(Entries taken from a collection)
--- --- ---

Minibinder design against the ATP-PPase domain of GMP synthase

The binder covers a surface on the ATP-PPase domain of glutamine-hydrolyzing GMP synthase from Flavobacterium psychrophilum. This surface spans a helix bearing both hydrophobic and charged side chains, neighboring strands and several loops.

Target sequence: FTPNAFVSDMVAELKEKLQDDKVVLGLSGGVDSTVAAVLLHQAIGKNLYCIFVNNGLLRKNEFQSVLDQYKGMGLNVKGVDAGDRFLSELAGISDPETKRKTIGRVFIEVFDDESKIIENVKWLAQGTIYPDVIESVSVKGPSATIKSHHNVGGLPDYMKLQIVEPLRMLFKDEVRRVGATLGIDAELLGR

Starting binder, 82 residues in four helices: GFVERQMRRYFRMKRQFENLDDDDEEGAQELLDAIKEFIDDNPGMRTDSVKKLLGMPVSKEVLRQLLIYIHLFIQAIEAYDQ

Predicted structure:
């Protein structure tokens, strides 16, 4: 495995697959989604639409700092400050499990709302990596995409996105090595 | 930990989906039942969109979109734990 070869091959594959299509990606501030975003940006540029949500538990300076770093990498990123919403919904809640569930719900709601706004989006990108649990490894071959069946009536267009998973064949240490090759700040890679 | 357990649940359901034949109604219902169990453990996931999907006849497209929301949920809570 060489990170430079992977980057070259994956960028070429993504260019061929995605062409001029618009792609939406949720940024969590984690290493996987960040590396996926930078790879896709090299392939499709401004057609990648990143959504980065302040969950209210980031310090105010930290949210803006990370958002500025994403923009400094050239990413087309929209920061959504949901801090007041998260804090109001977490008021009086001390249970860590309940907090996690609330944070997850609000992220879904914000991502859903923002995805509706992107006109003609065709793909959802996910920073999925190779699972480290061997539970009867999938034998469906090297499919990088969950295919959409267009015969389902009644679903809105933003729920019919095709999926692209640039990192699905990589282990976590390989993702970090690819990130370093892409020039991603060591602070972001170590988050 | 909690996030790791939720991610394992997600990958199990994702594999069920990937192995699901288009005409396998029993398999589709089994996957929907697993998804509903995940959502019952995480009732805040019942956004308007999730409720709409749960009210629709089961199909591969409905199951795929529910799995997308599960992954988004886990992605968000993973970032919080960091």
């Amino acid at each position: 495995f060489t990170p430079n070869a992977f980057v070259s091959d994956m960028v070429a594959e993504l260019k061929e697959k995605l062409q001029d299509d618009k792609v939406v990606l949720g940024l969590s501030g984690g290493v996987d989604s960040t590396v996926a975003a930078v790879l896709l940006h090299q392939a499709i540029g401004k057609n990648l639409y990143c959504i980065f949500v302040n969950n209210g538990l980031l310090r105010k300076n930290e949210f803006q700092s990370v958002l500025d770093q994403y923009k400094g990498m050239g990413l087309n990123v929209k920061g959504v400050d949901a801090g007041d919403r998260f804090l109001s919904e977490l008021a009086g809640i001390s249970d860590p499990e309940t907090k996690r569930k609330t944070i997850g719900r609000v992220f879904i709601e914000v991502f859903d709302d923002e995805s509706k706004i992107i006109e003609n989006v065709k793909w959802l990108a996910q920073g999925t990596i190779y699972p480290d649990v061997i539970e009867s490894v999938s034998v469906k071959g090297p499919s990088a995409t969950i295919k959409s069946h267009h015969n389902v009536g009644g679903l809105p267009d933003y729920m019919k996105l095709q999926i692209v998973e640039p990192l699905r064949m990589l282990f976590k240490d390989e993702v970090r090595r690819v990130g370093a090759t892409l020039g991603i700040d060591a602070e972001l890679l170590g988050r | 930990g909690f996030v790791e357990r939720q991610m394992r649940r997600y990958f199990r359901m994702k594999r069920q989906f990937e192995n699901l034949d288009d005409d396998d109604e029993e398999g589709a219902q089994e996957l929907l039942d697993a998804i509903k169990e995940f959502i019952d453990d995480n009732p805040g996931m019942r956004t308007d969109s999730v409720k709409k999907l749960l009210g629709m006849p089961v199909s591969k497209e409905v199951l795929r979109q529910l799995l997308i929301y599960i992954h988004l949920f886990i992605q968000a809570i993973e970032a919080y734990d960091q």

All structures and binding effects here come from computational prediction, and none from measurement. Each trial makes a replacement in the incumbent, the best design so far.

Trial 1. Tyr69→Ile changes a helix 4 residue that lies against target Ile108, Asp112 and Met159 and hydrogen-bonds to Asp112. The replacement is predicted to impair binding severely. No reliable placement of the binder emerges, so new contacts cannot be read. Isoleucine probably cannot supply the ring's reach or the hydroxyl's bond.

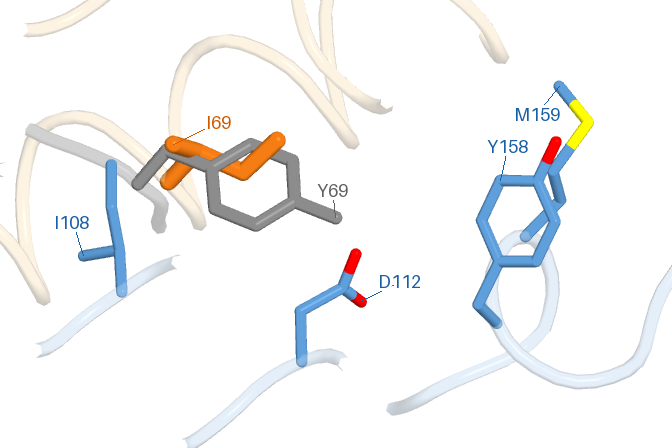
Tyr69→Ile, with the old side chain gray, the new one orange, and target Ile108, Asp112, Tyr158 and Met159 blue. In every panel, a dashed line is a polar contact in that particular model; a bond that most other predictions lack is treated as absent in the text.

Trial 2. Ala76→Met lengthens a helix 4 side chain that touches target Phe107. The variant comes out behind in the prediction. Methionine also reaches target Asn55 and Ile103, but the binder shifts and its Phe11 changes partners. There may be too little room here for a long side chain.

--- --- ---

Brief | Where in the records does the word "changes" appear? Copy each line that holds it.

Expected answer |
Trial 1. Tyr69→Ile changes a helix 4 residue that lies against target Ile108, Asp112 and Met159 and hydrogen-bonds to Asp112. The replacement is predicted to impair binding severely. No reliable placement of the binder emerges, so new contacts cannot be read. Isoleucine probably cannot supply the ring's reach or the hydroxyl's bond.
Trial 2. Ala76→Met lengthens a helix 4 side chain that touches target Phe107. The variant comes out behind in the prediction. Methionine also reaches target Asn55 and Ile103, but the binder shifts and its Phe11 changes partners. There may be too little room here for a long side chain.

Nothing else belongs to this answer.